Sehr geehrter Herr H., Warzen sind scharf begrenzte, gutartige Hautwucherungen, mit einer rauen, schuppigen Oberfläche. Der verantwortliche Erreger ist ein Virus, das humane Papilloma Virus (HPV). Die Übertragung der Warzenviren erfolgt von Mensch zu Mensch, entweder durch direkten Hautkontakt oder indirekt, beispielsweise in Duschräumen von Schwimmbädern. Warzenviren gelangen durch kleine Verletzungen in die obere Hautschicht. Die Inkubationszeit beträgt zwischen vier Wochen und acht Monaten. Viruswarzen der Haut treten häufig auf, vor allem an Händen und Füssen.

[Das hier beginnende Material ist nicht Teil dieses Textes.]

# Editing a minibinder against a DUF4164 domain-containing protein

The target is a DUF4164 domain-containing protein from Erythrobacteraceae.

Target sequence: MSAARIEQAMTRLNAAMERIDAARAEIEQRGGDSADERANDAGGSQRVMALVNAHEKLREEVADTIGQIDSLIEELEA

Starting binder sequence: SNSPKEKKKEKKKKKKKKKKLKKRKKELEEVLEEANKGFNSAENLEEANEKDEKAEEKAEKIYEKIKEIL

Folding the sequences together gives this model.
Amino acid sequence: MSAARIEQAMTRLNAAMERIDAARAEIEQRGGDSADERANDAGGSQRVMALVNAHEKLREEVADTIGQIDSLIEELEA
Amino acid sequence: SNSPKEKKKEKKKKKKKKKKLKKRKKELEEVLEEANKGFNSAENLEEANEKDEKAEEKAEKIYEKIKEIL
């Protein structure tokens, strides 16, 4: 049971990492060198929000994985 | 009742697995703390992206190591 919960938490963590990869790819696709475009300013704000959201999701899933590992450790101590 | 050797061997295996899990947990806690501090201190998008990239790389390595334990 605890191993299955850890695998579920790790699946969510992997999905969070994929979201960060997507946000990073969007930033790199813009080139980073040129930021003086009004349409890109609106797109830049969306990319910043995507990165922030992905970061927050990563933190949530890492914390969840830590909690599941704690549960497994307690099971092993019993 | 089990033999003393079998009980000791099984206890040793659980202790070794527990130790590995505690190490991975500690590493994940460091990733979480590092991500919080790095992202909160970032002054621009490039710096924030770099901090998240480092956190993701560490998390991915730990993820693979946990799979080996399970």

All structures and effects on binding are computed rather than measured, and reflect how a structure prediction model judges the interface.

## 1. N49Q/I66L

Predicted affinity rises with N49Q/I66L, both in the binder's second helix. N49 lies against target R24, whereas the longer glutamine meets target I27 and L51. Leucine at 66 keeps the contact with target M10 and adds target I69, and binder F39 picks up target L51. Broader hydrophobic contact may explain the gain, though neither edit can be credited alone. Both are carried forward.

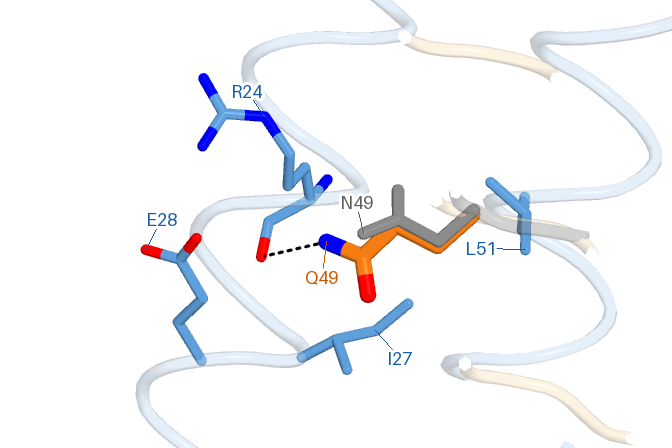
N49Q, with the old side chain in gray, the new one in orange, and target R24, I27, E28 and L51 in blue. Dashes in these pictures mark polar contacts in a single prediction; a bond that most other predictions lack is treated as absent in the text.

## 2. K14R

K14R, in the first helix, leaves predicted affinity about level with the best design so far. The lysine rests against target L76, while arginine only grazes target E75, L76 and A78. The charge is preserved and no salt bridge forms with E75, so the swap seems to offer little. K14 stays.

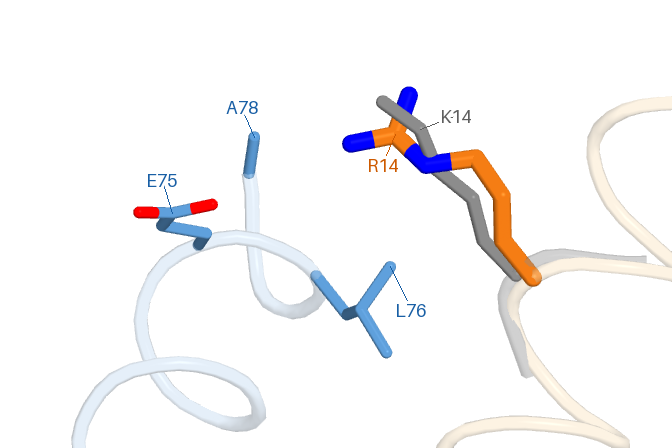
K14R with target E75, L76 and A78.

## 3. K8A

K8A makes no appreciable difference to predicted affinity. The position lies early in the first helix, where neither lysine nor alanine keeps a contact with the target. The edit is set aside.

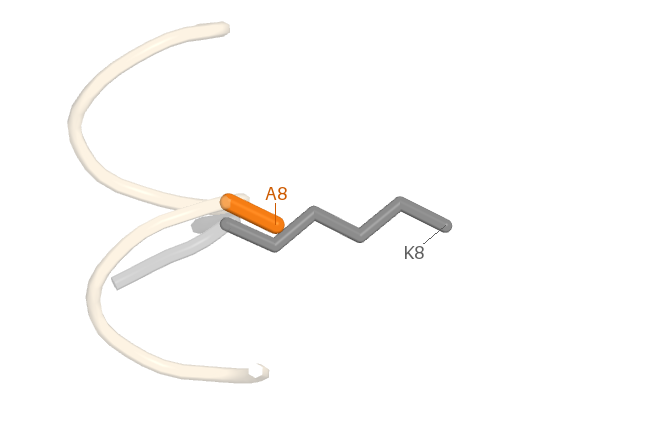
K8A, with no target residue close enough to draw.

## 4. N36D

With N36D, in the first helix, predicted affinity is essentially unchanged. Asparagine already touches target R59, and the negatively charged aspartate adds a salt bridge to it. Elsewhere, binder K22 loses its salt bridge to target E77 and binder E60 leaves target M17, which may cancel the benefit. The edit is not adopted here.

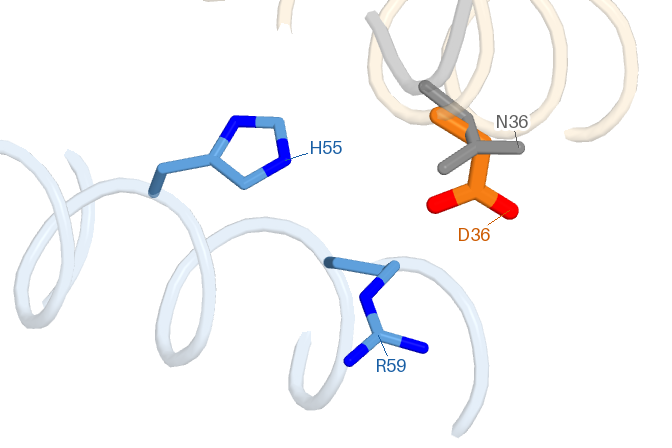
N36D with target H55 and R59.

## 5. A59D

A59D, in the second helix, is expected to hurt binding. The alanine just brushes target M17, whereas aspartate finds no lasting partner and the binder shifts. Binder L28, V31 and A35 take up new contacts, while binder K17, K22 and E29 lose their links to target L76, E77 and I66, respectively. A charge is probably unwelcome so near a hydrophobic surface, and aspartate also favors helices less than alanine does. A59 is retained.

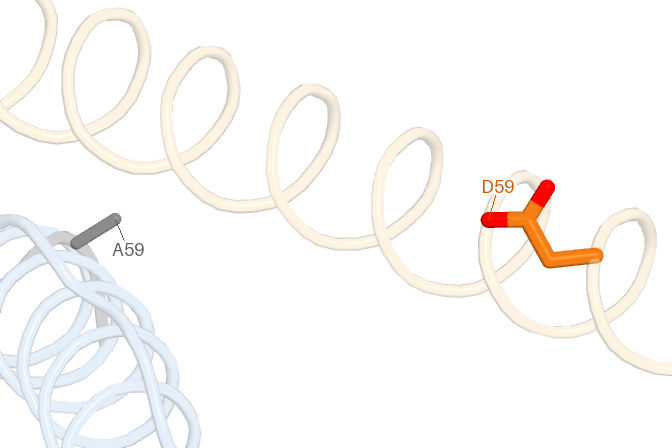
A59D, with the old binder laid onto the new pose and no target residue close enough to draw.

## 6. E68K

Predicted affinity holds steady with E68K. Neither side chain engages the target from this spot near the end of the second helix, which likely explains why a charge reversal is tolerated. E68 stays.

Sie heilen meist spontan innerhalb von Monaten oder Jahren ab. Dennoch wünschen viele Patienten eine Behandlung. In der Selbstmedikation stehen verschiedene Mittel zur Verfügung: Zuerst sollte der Versuch unternommen werden, die Hornmassen mit einer salicylsäurehaltigen Tinktur oder Pflastern aufzuweichen und anschließend vorsichtig abzuschaben. Die Behandlungsdauer beträgt einige Wochen. Schützen Sie die umliegenden Hautareale mit einer dexpanthenolhaltigen Salbe, welche nach der Entfernung der Warze auch gute Dienste bei der Heilung tut. Eine weitere Möglichkeit ist die Vereisung der Warze mit flüssigem Stickstoff. Aufgrund der Kälteeinwirkung kommt es zu einer Blasenbildung, bei der sich die Oberhaut abhebt. Die Blase trocknet nach 7 – 14 Tagen ein und kann dann leicht entfernt werden. Als alternative Heilmethode können Warzen mit Thuja-Tinktur behandelt werden. Tragen Sie die homöopathische Lösung mehrmals täglich auf die betroffenen Hautareale auf.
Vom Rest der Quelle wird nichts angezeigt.